Leave the pictures out. Transcribe exactly every line from the start of the records through the one containing "Close-up of Gln38Glu, with".

(Beginning of EXERCISE MATERIAL)

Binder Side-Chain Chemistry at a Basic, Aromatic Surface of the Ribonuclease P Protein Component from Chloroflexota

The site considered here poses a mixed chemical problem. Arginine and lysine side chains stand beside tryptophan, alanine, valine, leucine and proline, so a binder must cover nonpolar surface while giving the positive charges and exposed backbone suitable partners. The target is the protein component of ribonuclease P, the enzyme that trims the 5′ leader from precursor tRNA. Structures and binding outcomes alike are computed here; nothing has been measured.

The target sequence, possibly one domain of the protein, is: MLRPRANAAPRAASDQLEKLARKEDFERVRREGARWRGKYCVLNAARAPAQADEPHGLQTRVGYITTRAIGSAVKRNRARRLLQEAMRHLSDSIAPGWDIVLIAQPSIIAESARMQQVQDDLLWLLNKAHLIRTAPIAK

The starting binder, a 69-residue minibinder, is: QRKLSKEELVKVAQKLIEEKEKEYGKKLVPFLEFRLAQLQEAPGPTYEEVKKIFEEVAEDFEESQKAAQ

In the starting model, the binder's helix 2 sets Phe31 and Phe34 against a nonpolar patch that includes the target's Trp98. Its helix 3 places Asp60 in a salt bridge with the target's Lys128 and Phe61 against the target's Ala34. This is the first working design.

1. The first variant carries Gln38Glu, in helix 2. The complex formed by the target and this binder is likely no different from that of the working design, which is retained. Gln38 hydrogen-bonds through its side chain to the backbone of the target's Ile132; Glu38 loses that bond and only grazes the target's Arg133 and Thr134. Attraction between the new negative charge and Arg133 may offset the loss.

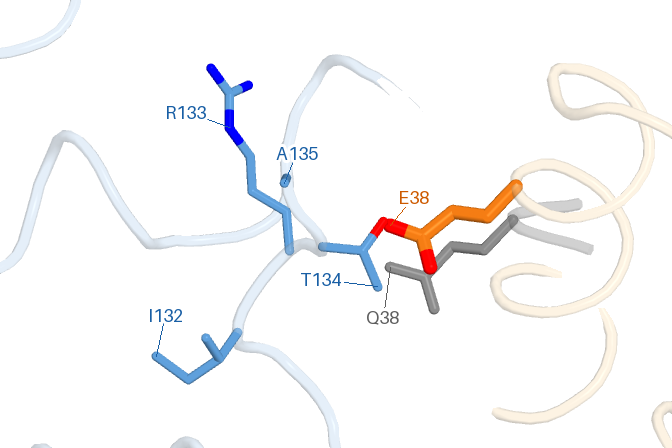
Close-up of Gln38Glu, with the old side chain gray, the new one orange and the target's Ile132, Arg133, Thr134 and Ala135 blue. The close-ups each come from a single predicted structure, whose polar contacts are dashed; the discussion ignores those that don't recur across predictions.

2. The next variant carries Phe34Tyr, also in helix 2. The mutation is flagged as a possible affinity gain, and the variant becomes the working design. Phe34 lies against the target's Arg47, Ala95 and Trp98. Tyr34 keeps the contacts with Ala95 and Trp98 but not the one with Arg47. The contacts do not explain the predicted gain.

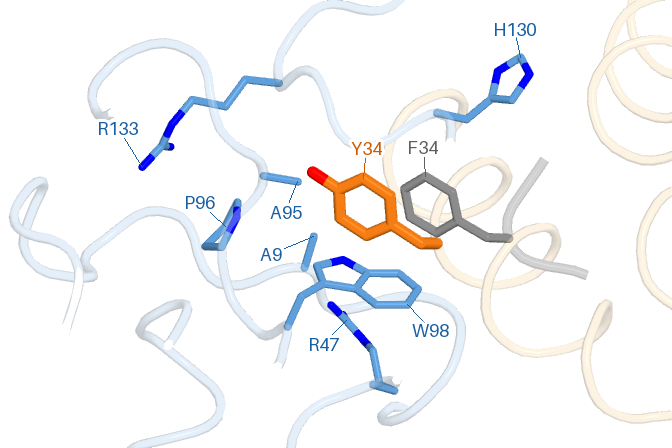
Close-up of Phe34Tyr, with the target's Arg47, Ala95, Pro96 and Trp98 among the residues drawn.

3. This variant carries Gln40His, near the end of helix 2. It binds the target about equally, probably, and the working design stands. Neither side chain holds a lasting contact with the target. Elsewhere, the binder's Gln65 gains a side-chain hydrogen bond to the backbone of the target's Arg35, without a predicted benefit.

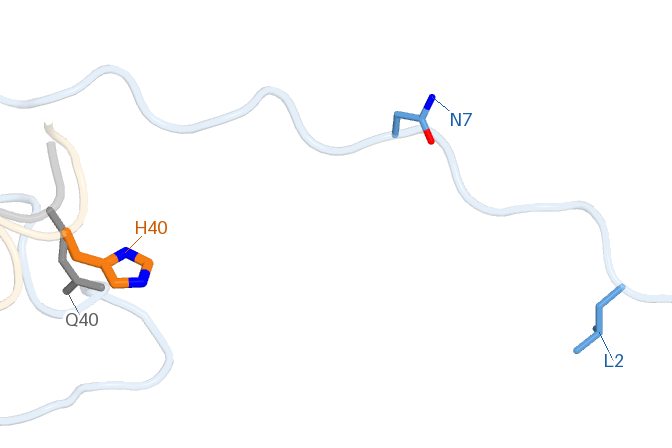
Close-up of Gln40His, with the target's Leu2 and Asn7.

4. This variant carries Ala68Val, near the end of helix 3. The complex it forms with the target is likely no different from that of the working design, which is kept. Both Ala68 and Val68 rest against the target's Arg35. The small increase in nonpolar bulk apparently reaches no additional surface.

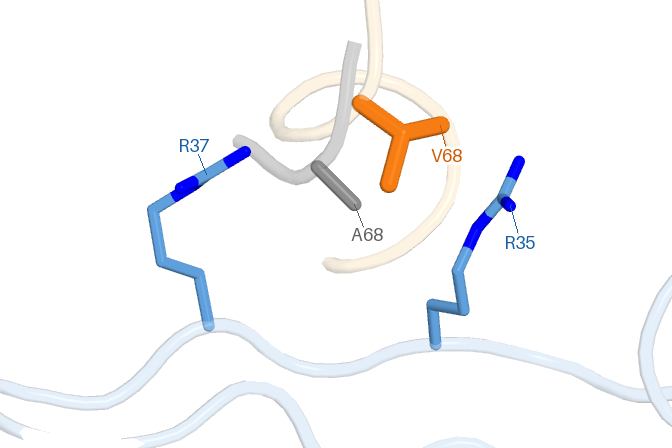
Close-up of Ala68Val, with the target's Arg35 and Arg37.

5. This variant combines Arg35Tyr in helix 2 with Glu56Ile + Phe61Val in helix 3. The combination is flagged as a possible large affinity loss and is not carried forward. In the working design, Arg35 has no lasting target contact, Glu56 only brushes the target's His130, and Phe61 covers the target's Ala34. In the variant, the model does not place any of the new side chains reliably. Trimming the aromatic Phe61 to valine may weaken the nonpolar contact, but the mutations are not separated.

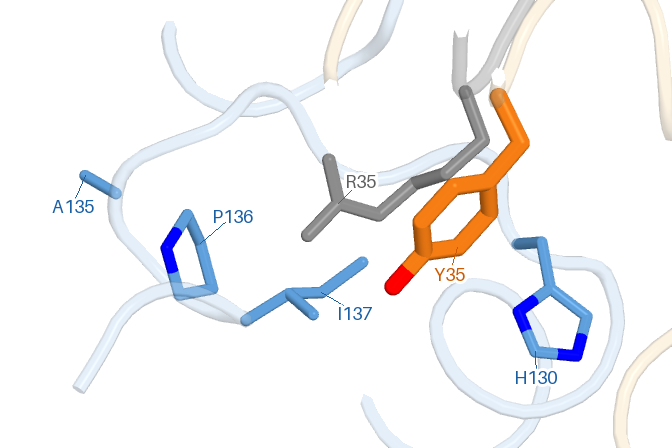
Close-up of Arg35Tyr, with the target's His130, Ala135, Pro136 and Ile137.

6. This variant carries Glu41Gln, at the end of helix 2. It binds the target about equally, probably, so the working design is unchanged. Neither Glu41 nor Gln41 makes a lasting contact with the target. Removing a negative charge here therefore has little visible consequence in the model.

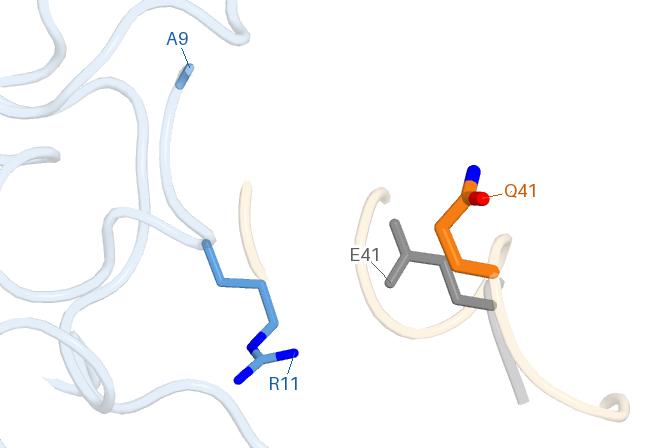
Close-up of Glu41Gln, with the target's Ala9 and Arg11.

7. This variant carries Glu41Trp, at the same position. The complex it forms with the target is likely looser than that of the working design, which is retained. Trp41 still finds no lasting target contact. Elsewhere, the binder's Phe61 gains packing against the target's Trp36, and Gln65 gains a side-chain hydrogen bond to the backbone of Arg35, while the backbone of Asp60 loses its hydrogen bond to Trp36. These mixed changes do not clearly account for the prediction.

(End of EXERCISE MATERIAL)

■ **RESPONSE**
Binder Side-Chain Chemistry at a Basic, Aromatic Surface of the Ribonuclease P Protein Component from Chloroflexota

The site considered here poses a mixed chemical problem. Arginine and lysine side chains stand beside tryptophan, alanine, valine, leucine and proline, so a binder must cover nonpolar surface while giving the positive charges and exposed backbone suitable partners. The target is the protein component of ribonuclease P, the enzyme that trims the 5′ leader from precursor tRNA. Structures and binding outcomes alike are computed here; nothing has been measured.

The target sequence, possibly one domain of the protein, is: MLRPRANAAPRAASDQLEKLARKEDFERVRREGARWRGKYCVLNAARAPAQADEPHGLQTRVGYITTRAIGSAVKRNRARRLLQEAMRHLSDSIAPGWDIVLIAQPSIIAESARMQQVQDDLLWLLNKAHLIRTAPIAK

The starting binder, a 69-residue minibinder, is: QRKLSKEELVKVAQKLIEEKEKEYGKKLVPFLEFRLAQLQEAPGPTYEEVKKIFEEVAEDFEESQKAAQ

In the starting model, the binder's helix 2 sets Phe31 and Phe34 against a nonpolar patch that includes the target's Trp98. Its helix 3 places Asp60 in a salt bridge with the target's Lys128 and Phe61 against the target's Ala34. This is the first working design.

1. The first variant carries Gln38Glu, in helix 2. The complex formed by the target and this binder is likely no different from that of the working design, which is retained. Gln38 hydrogen-bonds through its side chain to the backbone of the target's Ile132; Glu38 loses that bond and only grazes the target's Arg133 and Thr134. Attraction between the new negative charge and Arg133 may offset the loss.

Close-up of Gln38Glu, with the old side chain gray, the new one orange and the target's Ile132, Arg133, Thr134 and Ala135 blue. The close-ups each come from a single predicted structure, whose polar contacts are dashed; the discussion ignores those that don't recur across predictions.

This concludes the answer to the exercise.